Data to process:
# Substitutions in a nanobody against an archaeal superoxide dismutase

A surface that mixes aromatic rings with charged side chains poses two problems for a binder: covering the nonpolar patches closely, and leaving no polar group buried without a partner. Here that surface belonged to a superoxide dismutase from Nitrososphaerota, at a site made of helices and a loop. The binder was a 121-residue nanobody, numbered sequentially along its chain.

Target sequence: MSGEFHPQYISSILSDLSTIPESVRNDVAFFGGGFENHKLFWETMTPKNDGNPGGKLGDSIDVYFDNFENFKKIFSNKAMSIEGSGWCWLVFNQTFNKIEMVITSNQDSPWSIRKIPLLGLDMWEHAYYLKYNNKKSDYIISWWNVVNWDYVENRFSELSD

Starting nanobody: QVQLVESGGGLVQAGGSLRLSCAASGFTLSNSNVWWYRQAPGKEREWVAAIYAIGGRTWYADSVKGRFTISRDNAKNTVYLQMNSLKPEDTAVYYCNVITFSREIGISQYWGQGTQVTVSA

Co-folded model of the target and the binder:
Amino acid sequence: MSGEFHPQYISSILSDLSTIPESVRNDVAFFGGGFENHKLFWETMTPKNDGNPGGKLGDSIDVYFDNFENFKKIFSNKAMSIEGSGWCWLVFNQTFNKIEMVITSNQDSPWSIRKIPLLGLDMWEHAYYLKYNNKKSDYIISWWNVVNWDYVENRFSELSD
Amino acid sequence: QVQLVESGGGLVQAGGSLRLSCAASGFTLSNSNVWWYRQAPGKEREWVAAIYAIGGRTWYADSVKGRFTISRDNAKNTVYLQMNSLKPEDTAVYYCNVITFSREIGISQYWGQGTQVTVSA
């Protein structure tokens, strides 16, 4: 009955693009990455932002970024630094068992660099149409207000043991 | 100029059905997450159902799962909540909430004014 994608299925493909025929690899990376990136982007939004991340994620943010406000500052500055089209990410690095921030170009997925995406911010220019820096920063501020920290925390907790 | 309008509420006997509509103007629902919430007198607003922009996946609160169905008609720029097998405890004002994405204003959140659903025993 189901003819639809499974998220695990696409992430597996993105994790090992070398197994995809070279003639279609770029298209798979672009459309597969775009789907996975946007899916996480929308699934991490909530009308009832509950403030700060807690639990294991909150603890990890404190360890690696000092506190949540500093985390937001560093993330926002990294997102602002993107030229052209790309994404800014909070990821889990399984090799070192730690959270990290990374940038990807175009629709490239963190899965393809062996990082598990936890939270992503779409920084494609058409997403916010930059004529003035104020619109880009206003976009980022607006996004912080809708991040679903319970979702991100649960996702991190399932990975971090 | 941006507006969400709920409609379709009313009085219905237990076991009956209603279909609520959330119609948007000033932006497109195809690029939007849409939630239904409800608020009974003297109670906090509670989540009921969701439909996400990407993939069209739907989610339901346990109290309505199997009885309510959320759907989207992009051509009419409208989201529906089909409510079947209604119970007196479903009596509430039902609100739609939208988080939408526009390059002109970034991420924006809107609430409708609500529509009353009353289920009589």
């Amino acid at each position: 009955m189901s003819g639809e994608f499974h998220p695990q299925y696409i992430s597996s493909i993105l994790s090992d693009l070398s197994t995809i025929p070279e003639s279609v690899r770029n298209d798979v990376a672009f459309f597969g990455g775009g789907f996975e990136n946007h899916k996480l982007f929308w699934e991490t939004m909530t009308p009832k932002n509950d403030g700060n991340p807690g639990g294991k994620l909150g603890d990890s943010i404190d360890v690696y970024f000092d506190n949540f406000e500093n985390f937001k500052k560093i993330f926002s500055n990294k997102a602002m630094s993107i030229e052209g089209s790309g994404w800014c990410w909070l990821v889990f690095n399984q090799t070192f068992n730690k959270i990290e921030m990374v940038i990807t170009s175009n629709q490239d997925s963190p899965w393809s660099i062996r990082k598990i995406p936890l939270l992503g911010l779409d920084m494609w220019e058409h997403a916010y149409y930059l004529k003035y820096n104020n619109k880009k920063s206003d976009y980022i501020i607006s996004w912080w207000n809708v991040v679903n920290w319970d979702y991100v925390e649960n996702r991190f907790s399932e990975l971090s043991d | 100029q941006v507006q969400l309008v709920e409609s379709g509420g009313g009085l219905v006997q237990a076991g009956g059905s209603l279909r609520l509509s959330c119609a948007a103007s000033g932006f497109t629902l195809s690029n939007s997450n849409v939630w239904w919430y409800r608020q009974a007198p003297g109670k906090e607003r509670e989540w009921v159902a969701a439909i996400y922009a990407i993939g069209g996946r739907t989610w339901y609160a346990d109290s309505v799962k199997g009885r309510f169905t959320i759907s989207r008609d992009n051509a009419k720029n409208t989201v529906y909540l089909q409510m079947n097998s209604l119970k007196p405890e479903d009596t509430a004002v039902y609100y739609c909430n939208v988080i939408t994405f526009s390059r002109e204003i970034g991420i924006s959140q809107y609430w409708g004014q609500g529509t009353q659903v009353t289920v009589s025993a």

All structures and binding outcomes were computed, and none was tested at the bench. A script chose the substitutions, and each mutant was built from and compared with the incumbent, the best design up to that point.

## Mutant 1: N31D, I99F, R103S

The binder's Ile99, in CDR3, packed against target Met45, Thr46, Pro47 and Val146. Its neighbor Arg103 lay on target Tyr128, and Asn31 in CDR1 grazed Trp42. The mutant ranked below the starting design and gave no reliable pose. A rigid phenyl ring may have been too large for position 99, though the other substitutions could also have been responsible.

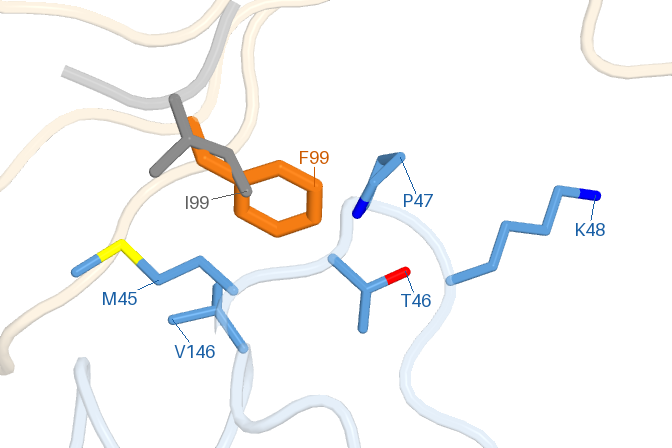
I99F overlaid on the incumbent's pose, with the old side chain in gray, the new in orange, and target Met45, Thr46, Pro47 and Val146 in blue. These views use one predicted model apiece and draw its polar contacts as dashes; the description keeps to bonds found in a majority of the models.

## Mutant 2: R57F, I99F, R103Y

* * *

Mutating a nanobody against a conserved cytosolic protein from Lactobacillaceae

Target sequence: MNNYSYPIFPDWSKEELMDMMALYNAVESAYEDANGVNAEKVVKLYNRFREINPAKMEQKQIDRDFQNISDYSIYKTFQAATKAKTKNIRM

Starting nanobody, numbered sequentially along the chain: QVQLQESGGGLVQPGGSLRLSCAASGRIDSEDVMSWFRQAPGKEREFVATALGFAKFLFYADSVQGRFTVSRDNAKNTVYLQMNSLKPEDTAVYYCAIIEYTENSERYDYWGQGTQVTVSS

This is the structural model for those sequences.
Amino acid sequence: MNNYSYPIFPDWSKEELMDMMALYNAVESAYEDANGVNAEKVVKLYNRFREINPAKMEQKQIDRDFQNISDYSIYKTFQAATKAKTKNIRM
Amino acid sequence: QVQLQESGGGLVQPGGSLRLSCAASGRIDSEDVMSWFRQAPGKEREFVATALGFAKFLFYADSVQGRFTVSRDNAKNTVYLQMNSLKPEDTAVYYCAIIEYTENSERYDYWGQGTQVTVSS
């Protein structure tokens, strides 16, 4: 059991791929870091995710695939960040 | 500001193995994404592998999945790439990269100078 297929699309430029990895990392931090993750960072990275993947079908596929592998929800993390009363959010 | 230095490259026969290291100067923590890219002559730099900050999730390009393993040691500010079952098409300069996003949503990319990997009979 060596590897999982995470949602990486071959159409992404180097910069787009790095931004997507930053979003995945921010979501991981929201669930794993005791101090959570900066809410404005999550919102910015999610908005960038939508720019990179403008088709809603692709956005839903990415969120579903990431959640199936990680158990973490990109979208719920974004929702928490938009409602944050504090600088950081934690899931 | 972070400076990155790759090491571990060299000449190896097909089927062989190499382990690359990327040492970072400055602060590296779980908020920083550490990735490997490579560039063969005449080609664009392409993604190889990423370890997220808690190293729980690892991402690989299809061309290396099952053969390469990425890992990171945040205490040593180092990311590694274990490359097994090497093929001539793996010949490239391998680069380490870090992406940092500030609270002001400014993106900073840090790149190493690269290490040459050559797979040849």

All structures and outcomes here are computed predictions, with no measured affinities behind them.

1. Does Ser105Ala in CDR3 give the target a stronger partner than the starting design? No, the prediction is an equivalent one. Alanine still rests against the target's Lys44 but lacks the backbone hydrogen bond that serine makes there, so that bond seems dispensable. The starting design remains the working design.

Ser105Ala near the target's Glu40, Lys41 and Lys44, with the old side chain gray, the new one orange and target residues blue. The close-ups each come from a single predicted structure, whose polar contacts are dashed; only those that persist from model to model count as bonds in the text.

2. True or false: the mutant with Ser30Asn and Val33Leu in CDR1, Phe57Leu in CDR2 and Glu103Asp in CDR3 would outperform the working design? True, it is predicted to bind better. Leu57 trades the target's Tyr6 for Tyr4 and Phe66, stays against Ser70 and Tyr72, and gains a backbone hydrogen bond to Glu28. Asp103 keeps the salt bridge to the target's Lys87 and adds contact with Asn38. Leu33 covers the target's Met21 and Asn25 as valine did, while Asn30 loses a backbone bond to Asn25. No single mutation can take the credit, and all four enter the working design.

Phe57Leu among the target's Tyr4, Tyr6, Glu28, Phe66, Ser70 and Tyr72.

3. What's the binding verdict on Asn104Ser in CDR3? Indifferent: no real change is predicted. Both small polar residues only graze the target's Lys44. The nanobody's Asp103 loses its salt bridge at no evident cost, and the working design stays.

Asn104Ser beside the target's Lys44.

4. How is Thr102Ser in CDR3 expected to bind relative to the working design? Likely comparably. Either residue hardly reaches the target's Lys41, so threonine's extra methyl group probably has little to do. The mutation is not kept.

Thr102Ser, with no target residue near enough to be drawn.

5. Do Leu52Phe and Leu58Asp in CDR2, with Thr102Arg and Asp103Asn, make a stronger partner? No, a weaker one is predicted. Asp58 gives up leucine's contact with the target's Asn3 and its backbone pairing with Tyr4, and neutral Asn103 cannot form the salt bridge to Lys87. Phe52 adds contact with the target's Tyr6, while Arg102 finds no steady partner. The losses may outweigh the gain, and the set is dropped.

---

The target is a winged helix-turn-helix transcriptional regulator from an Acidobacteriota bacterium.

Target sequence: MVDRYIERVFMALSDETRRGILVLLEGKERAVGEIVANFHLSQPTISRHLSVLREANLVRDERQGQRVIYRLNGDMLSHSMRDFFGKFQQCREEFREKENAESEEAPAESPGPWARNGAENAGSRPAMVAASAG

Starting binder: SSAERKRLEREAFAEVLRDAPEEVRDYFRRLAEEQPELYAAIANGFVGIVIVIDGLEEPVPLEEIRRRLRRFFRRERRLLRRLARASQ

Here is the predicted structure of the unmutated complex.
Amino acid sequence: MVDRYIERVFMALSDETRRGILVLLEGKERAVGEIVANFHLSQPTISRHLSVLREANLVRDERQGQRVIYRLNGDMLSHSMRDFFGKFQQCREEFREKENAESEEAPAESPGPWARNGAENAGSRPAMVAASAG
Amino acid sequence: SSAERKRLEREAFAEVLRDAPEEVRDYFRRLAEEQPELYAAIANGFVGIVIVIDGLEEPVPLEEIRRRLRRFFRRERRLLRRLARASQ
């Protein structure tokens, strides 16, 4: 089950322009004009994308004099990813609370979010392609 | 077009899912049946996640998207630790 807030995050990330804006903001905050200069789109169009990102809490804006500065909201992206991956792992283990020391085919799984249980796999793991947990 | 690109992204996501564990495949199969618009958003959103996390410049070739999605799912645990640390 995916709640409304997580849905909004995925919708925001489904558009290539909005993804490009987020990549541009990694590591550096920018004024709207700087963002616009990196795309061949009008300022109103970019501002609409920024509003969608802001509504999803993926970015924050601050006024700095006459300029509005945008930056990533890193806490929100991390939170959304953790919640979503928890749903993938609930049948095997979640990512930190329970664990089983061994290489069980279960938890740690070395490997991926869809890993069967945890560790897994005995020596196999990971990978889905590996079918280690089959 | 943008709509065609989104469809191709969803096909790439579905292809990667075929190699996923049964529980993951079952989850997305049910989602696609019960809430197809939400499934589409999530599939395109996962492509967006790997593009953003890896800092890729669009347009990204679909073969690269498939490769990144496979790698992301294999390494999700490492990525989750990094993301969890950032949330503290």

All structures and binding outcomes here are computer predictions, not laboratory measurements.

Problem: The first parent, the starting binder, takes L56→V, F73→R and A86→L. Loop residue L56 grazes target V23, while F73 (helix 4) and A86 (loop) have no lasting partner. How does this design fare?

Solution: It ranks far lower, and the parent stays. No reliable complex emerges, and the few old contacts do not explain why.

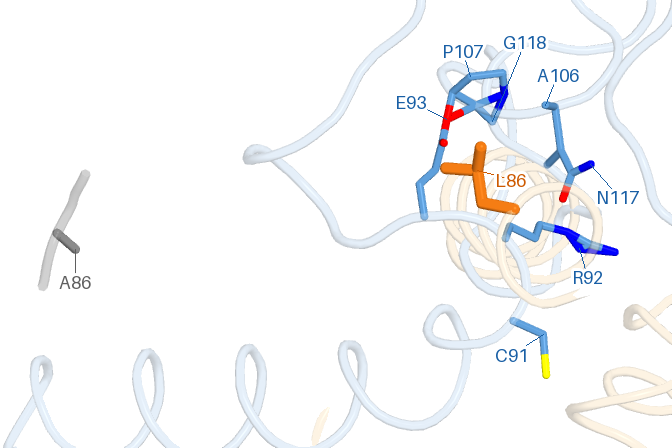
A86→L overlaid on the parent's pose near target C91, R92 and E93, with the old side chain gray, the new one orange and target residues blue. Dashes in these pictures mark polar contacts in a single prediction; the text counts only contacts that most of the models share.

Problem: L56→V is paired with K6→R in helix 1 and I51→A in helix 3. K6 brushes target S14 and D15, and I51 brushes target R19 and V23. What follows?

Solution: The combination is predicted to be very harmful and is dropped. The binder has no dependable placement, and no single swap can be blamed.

Exercise prompt: Could you restate word for word the lines above from the one containing "All structures and binding outcomes were" through the one containing "## Mutant 1: N31D, I99F, R103S", both included, and nothing else?

Response area:
All structures and binding outcomes were computed, and none was tested at the bench. A script chose the substitutions, and each mutant was built from and compared with the incumbent, the best design up to that point.

## Mutant 1: N31D, I99F, R103S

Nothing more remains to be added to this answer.